A blockchain-based digital euro would be highly scalable allowing it to process an almost unlimited number of payments, the central bank of Estonia has concluded following a recent experiment. Central banks from several euro area countries and the ECB participated in the test, which also professed to show the digital currency’s carbon footprint would be smaller than that of card payments.
300,000 Payments a Second Processed During Digital Euro Trial
An experiment carried out as part of the recently launched ‘Investigation Phase’ of the digital euro project has established that a blockchain-based solution for the electronic version of Europe’s common currency could in theory support an “almost unlimited” number of simultaneous payments. The test also indicated that the technology would strike a “good balance” between maintaining privacy and meeting anti-money laundering requirements.

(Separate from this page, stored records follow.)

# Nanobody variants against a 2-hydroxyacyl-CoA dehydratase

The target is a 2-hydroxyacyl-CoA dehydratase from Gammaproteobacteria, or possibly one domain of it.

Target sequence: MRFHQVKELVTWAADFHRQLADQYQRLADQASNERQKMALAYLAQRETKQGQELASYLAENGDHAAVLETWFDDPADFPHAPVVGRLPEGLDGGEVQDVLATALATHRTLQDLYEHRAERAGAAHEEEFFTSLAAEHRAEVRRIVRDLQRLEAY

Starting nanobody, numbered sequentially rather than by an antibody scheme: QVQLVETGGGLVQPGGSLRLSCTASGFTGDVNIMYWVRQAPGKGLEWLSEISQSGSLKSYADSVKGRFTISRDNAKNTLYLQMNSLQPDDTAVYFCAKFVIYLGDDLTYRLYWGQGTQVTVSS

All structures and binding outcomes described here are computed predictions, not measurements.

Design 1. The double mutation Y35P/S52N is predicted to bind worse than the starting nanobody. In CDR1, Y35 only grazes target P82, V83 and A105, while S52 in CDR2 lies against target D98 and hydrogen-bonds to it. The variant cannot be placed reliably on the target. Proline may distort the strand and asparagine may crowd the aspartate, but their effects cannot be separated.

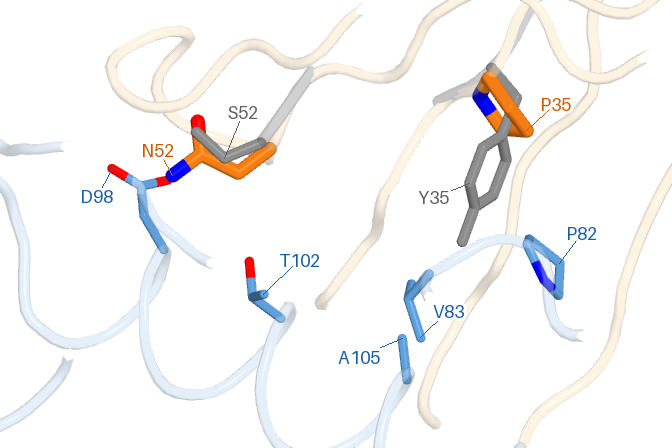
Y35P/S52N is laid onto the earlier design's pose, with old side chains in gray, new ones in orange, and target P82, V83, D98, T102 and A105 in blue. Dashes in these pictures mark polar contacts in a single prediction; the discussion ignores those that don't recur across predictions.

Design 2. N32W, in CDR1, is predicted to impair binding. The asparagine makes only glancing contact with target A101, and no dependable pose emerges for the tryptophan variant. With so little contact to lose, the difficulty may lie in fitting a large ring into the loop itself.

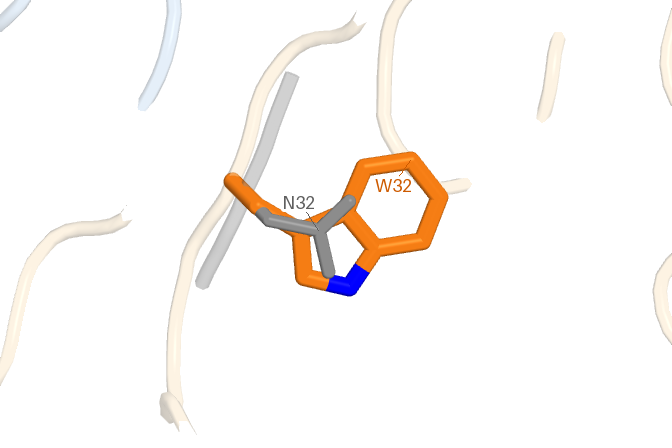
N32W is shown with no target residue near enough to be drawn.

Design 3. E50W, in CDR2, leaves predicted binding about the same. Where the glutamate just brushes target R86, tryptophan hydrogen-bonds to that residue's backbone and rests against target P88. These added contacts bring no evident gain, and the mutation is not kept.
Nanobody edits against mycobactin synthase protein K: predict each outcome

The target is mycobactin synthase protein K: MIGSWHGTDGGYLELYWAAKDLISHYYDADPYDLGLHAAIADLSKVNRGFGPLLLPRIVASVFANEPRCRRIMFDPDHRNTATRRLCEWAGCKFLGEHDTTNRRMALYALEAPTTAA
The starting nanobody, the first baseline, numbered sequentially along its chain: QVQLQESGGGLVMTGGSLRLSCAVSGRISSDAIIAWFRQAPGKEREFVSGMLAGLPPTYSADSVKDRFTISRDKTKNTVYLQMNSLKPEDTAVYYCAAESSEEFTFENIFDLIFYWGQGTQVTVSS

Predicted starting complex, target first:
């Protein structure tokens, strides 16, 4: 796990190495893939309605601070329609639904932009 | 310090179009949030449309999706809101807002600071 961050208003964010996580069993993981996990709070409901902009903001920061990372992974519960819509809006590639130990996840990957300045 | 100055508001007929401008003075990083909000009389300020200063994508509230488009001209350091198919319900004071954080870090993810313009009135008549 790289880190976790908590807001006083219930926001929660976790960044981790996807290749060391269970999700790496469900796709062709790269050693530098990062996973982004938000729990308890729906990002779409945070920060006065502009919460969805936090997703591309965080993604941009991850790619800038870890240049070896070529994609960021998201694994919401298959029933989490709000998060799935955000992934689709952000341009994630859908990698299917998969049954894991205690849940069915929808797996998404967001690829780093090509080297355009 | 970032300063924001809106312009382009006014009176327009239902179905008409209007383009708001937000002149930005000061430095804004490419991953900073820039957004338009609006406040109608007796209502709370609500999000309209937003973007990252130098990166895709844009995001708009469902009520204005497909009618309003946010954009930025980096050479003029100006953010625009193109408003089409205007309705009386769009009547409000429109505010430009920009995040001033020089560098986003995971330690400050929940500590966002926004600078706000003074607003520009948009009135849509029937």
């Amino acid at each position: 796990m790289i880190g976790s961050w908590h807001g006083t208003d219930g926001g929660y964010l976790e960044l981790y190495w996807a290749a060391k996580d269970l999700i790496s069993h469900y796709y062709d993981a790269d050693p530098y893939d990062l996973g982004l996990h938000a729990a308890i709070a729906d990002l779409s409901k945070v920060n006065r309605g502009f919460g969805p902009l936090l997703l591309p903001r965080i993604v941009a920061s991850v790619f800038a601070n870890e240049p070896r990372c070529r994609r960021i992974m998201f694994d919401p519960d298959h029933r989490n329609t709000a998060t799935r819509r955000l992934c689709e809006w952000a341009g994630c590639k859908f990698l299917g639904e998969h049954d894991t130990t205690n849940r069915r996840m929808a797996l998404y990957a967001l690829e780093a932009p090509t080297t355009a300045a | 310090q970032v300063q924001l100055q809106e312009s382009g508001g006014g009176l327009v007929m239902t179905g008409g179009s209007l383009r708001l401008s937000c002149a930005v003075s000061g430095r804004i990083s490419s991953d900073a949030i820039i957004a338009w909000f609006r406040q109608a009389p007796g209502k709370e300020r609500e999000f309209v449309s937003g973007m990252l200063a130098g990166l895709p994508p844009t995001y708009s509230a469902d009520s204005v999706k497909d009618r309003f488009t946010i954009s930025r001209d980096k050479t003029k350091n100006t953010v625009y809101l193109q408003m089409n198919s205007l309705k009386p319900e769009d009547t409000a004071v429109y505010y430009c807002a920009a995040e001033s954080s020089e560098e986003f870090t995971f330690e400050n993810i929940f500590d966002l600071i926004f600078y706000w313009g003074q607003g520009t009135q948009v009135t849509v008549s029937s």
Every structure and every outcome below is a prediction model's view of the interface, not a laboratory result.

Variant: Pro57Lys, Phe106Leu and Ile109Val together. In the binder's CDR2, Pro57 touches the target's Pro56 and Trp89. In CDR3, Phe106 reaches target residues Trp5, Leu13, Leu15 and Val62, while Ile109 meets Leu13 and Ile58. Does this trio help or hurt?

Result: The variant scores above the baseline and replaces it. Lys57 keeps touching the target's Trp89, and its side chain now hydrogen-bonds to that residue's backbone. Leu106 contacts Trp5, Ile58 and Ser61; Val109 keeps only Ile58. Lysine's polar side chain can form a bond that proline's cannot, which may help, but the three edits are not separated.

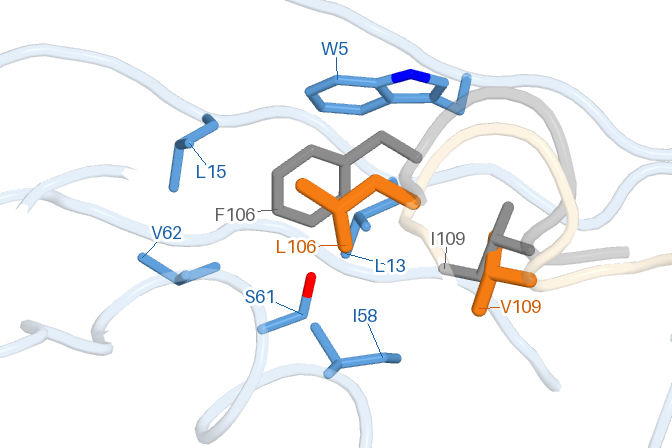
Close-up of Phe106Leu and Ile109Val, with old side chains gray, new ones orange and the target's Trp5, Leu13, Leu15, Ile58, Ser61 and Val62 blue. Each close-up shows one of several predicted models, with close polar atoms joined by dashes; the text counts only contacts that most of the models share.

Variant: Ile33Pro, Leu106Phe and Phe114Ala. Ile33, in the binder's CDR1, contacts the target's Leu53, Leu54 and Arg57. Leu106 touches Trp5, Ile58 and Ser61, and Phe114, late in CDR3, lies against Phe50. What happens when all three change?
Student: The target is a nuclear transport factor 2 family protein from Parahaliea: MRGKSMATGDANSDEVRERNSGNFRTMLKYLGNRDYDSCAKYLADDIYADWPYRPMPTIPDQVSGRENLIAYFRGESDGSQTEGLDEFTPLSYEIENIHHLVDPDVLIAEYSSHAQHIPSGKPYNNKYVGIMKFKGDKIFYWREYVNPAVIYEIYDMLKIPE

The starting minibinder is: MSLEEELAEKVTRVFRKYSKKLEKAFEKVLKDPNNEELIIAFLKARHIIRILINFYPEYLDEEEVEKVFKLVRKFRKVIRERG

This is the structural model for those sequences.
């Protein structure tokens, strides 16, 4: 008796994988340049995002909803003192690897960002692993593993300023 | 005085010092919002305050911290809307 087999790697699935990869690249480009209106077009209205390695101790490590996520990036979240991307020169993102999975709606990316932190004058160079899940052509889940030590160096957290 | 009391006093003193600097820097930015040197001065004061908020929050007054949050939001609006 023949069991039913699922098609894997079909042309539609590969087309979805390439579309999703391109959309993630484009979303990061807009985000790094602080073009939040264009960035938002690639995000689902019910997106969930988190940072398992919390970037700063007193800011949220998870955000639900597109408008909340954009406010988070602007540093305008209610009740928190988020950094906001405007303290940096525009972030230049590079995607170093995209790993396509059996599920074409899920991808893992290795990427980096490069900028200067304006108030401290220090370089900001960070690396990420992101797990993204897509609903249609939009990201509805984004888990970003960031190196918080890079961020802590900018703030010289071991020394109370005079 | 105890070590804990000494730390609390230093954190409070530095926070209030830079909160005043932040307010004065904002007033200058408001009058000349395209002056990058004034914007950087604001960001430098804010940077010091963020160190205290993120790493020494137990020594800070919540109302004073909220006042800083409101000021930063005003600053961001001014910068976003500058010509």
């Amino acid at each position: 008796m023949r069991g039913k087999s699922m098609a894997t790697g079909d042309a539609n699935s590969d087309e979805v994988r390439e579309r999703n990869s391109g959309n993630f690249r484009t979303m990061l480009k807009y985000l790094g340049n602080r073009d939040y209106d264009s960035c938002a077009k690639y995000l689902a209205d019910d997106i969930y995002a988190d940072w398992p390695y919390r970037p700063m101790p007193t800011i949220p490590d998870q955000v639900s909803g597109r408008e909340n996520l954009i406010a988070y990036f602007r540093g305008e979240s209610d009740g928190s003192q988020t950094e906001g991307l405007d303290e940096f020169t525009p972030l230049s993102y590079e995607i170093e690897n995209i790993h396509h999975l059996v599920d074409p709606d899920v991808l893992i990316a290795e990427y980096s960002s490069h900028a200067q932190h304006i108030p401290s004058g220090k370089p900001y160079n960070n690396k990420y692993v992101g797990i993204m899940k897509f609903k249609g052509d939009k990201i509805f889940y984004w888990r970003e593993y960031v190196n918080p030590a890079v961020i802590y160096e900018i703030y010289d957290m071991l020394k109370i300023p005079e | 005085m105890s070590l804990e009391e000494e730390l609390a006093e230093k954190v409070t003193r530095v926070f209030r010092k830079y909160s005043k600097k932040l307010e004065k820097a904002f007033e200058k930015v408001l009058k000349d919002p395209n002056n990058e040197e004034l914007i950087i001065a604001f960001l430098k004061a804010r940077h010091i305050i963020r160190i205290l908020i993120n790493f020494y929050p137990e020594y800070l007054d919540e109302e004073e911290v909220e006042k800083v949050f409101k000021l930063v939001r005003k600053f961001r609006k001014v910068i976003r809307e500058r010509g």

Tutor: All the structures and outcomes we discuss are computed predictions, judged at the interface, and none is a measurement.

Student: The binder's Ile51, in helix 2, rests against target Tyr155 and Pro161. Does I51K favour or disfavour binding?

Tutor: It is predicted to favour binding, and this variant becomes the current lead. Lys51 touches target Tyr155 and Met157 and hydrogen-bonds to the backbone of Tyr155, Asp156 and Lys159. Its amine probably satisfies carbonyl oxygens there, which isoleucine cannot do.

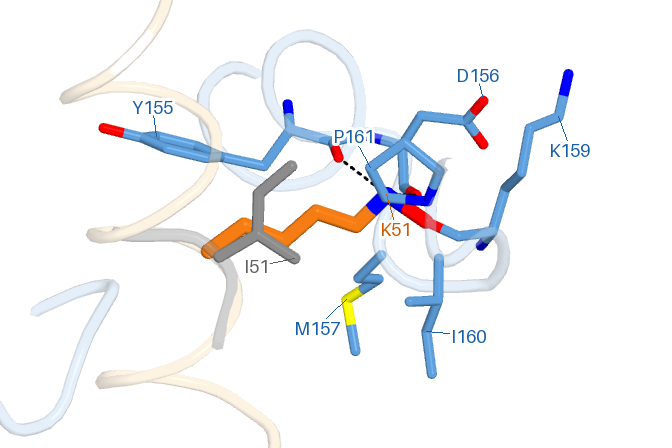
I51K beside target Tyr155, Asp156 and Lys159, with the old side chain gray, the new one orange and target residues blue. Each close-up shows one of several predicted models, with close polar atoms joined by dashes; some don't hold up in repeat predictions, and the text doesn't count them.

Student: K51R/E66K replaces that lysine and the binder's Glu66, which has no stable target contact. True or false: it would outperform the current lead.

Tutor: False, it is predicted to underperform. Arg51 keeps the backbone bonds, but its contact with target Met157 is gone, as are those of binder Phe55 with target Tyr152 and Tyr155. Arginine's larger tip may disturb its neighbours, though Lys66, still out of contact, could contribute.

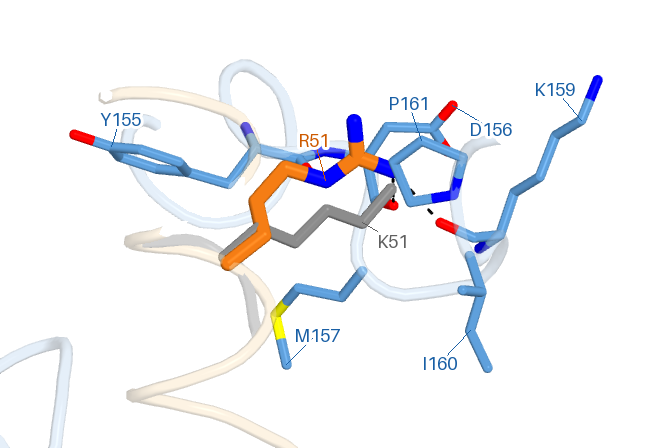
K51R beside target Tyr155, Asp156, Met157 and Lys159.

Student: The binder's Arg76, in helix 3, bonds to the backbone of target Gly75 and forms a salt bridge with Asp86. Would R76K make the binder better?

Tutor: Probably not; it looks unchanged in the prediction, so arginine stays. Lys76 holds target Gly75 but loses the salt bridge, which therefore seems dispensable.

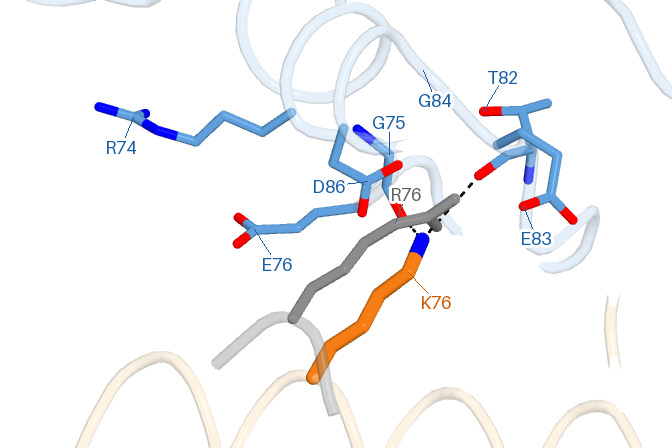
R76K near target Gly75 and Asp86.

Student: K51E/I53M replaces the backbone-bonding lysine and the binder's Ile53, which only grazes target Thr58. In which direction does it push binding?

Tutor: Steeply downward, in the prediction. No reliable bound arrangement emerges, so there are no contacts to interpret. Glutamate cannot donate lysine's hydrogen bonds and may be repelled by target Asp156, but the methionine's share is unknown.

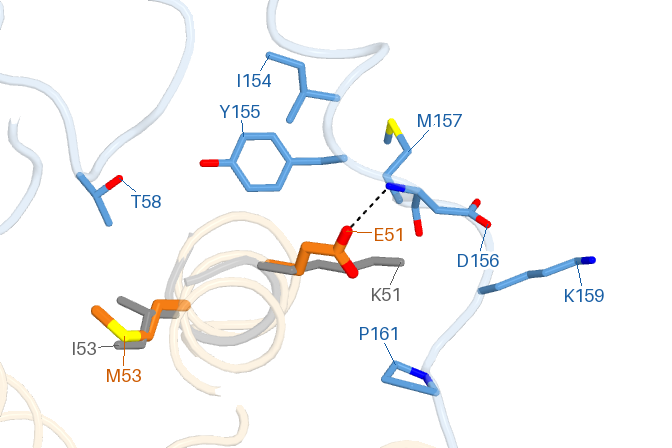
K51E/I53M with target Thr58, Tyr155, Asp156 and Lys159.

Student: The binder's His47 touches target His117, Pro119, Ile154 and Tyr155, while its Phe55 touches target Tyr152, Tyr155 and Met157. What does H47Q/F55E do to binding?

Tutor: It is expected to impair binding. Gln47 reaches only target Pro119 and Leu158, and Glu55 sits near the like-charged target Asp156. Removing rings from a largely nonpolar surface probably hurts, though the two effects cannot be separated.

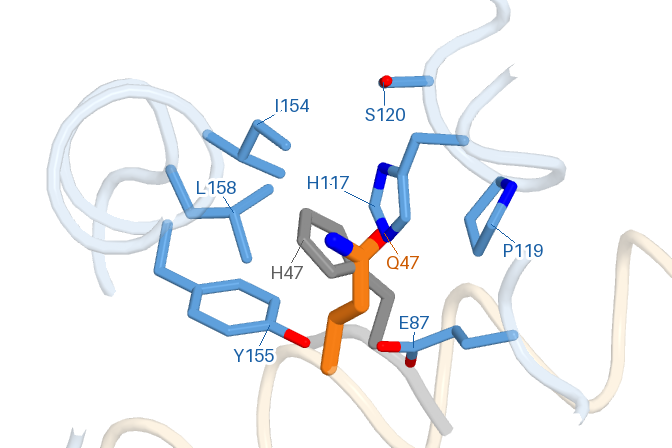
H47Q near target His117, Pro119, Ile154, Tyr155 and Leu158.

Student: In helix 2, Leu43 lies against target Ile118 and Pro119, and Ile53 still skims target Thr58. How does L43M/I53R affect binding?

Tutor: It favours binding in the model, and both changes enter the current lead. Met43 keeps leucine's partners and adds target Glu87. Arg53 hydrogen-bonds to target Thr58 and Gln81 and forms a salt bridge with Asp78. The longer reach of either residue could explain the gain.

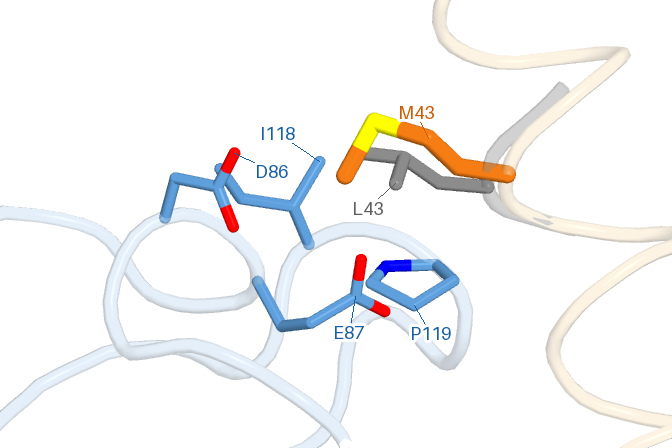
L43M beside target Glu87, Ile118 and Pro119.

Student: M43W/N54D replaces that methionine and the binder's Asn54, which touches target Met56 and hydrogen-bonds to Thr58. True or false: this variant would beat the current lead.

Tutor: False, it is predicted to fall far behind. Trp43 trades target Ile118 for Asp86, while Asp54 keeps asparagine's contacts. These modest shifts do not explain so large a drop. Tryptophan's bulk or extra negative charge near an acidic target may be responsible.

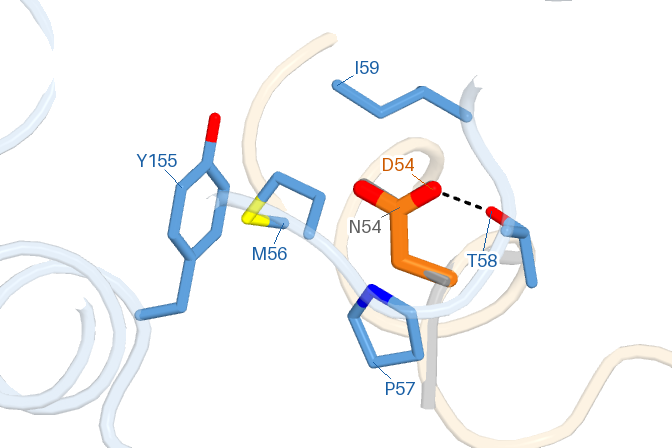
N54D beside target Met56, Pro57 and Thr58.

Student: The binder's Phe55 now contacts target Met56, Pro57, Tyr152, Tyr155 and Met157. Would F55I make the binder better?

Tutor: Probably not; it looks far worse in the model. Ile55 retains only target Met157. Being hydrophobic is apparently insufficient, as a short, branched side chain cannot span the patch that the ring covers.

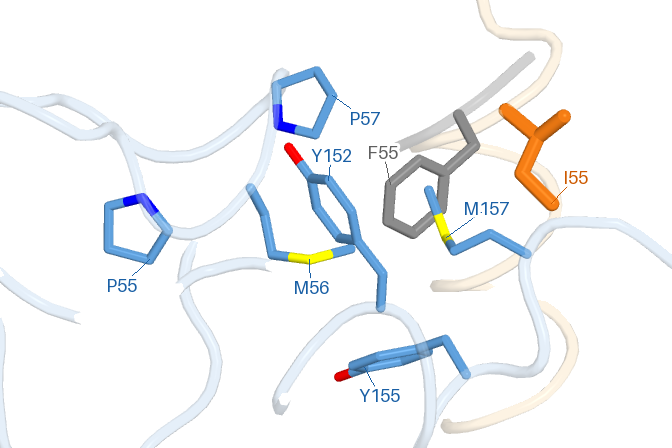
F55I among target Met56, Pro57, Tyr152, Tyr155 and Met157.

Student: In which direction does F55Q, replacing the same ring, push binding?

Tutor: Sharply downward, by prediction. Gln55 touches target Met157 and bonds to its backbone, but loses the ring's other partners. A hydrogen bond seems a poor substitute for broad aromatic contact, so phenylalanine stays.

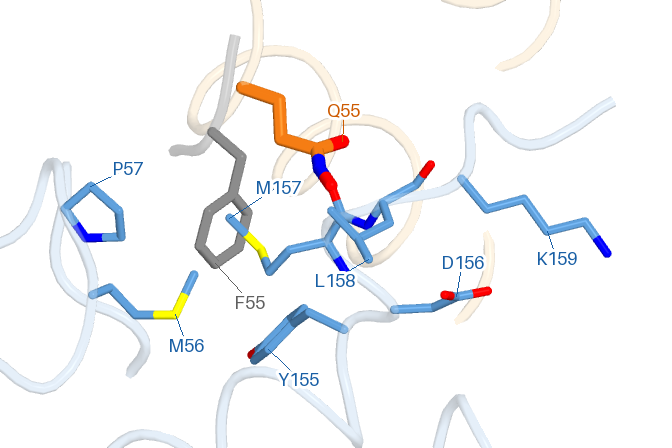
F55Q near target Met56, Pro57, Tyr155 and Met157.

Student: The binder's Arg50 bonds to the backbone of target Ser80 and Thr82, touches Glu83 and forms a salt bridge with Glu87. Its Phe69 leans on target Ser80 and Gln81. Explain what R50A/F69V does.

In an announcement published on its website, the central bank of Estonia praised the test results. Eesti Pank took part in the experiment along with counterparts from seven other member states of the Eurozone — Spain, Germany, Italy, Greece, Ireland, Latvia, and the Netherlands — as well as the European Central Bank (ECB). In mid-July, the Governing Council of the ECB gave the green light to further preparations for the digital euro but a final decision on its introduction is yet to be taken.
The aim of the trial was to assess a possible technical solution for the central bank digital currency (CBDC). During the experiment, payments were made in digital money between people with digital identities from Estonia, Latvia, Lithuania, and Spain, Eesti Pank detailed. The tested digital euro system was able to simultaneously process more than 300,000 payment transactions a second and the funds reached receivers in less than two seconds. The estimated carbon footprint of the network turned out to be smaller than that of the current card payment system, the Estonian regulator added.
Europe’s Digital Currency System Sets No Limits on Money Supply
According to Eesti Pank, experts have been able to overcome some of the bottlenecks identified previously. The experiment demonstrated that due to the high scalability of the employed blockchain technology, the number of payments with the digital euro can be easily increased if necessary. The central bank also noted that the “innovative” technology does not impose “any essential limits” on the size of the money supply and elaborated:
The system is able to handle the entire supply of euros in circulation and more, and there are no limits on the number of money-holders or on the number of payments made simultaneously.
Further trials will be carried out as part of the project’s Investigation Phase and Eesti Pank plans to continue its participation. The ECB wants to bring in more banks and payment service providers and intends to conduct various user surveys to comprehensively examine the options for the issuing of a digital euro. During this stage, expected to last around 24 months, financial authorities will also work to determine the technical infrastructure the Eurozone’s digital currency would need.